WHAT YOU WILL DO: An identical copy of all the records is what the answer must contain.

RECORDS PROVIDED:
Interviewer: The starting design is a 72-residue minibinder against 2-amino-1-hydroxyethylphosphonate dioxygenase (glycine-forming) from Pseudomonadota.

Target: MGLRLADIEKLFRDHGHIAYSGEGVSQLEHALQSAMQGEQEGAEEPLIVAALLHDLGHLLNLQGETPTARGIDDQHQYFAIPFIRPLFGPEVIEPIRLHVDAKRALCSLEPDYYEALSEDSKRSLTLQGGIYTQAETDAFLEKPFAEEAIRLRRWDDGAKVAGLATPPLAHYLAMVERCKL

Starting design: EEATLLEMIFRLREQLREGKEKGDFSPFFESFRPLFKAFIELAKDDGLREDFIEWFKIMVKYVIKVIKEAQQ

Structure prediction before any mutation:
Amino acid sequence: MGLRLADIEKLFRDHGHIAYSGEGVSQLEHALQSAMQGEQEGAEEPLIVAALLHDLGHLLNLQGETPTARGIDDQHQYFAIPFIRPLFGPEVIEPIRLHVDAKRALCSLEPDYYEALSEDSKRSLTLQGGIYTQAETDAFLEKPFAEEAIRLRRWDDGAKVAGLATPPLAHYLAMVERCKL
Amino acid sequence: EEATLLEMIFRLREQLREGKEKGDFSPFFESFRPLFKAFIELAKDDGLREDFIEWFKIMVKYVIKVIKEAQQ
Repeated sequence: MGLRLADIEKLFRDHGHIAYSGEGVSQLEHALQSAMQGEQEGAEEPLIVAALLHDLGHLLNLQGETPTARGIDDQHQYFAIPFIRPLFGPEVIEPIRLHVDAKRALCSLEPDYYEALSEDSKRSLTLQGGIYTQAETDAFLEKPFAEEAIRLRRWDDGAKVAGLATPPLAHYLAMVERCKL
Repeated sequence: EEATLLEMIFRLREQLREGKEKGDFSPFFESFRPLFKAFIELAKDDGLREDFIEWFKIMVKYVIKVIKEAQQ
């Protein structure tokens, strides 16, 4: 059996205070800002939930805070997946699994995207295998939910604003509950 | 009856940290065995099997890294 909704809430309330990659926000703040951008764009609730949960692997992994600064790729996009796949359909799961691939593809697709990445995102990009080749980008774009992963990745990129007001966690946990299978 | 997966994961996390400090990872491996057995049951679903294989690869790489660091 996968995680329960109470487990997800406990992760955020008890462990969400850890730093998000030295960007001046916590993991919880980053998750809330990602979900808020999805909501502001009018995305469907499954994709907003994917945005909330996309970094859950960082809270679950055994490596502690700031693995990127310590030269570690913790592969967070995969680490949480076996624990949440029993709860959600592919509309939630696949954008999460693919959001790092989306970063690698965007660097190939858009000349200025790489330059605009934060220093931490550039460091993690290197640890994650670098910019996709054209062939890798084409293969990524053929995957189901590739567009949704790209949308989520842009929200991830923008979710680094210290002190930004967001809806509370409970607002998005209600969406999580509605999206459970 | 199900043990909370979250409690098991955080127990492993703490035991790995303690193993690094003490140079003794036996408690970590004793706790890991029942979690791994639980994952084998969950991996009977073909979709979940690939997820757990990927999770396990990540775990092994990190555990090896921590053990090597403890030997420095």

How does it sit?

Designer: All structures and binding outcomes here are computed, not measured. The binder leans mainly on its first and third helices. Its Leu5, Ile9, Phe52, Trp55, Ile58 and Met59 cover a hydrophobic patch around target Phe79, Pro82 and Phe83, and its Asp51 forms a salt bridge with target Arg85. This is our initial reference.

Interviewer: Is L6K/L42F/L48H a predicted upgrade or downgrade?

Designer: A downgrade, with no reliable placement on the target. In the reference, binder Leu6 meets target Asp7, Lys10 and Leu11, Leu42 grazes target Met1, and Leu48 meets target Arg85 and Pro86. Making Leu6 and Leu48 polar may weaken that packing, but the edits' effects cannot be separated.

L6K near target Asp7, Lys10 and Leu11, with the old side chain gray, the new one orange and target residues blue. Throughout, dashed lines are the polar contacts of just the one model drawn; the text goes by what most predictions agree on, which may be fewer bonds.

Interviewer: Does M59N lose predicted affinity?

EXERCISE OUTPUT:
Interviewer: The starting design is a 72-residue minibinder against 2-amino-1-hydroxyethylphosphonate dioxygenase (glycine-forming) from Pseudomonadota.

Target: MGLRLADIEKLFRDHGHIAYSGEGVSQLEHALQSAMQGEQEGAEEPLIVAALLHDLGHLLNLQGETPTARGIDDQHQYFAIPFIRPLFGPEVIEPIRLHVDAKRALCSLEPDYYEALSEDSKRSLTLQGGIYTQAETDAFLEKPFAEEAIRLRRWDDGAKVAGLATPPLAHYLAMVERCKL

Starting design: EEATLLEMIFRLREQLREGKEKGDFSPFFESFRPLFKAFIELAKDDGLREDFIEWFKIMVKYVIKVIKEAQQ

Structure prediction before any mutation:
Amino acid sequence: MGLRLADIEKLFRDHGHIAYSGEGVSQLEHALQSAMQGEQEGAEEPLIVAALLHDLGHLLNLQGETPTARGIDDQHQYFAIPFIRPLFGPEVIEPIRLHVDAKRALCSLEPDYYEALSEDSKRSLTLQGGIYTQAETDAFLEKPFAEEAIRLRRWDDGAKVAGLATPPLAHYLAMVERCKL
Amino acid sequence: EEATLLEMIFRLREQLREGKEKGDFSPFFESFRPLFKAFIELAKDDGLREDFIEWFKIMVKYVIKVIKEAQQ
Repeated sequence: MGLRLADIEKLFRDHGHIAYSGEGVSQLEHALQSAMQGEQEGAEEPLIVAALLHDLGHLLNLQGETPTARGIDDQHQYFAIPFIRPLFGPEVIEPIRLHVDAKRALCSLEPDYYEALSEDSKRSLTLQGGIYTQAETDAFLEKPFAEEAIRLRRWDDGAKVAGLATPPLAHYLAMVERCKL
Repeated sequence: EEATLLEMIFRLREQLREGKEKGDFSPFFESFRPLFKAFIELAKDDGLREDFIEWFKIMVKYVIKVIKEAQQ
């Protein structure tokens, strides 16, 4: 059996205070800002939930805070997946699994995207295998939910604003509950 | 009856940290065995099997890294 909704809430309330990659926000703040951008764009609730949960692997992994600064790729996009796949359909799961691939593809697709990445995102990009080749980008774009992963990745990129007001966690946990299978 | 997966994961996390400090990872491996057995049951679903294989690869790489660091 996968995680329960109470487990997800406990992760955020008890462990969400850890730093998000030295960007001046916590993991919880980053998750809330990602979900808020999805909501502001009018995305469907499954994709907003994917945005909330996309970094859950960082809270679950055994490596502690700031693995990127310590030269570690913790592969967070995969680490949480076996624990949440029993709860959600592919509309939630696949954008999460693919959001790092989306970063690698965007660097190939858009000349200025790489330059605009934060220093931490550039460091993690290197640890994650670098910019996709054209062939890798084409293969990524053929995957189901590739567009949704790209949308989520842009929200991830923008979710680094210290002190930004967001809806509370409970607002998005209600969406999580509605999206459970 | 199900043990909370979250409690098991955080127990492993703490035991790995303690193993690094003490140079003794036996408690970590004793706790890991029942979690791994639980994952084998969950991996009977073909979709979940690939997820757990990927999770396990990540775990092994990190555990090896921590053990090597403890030997420095």

How does it sit?

Designer: All structures and binding outcomes here are computed, not measured. The binder leans mainly on its first and third helices. Its Leu5, Ile9, Phe52, Trp55, Ile58 and Met59 cover a hydrophobic patch around target Phe79, Pro82 and Phe83, and its Asp51 forms a salt bridge with target Arg85. This is our initial reference.

Interviewer: Is L6K/L42F/L48H a predicted upgrade or downgrade?

Designer: A downgrade, with no reliable placement on the target. In the reference, binder Leu6 meets target Asp7, Lys10 and Leu11, Leu42 grazes target Met1, and Leu48 meets target Arg85 and Pro86. Making Leu6 and Leu48 polar may weaken that packing, but the edits' effects cannot be separated.

L6K near target Asp7, Lys10 and Leu11, with the old side chain gray, the new one orange and target residues blue. Throughout, dashed lines are the polar contacts of just the one model drawn; the text goes by what most predictions agree on, which may be fewer bonds.

Interviewer: Does M59N lose predicted affinity?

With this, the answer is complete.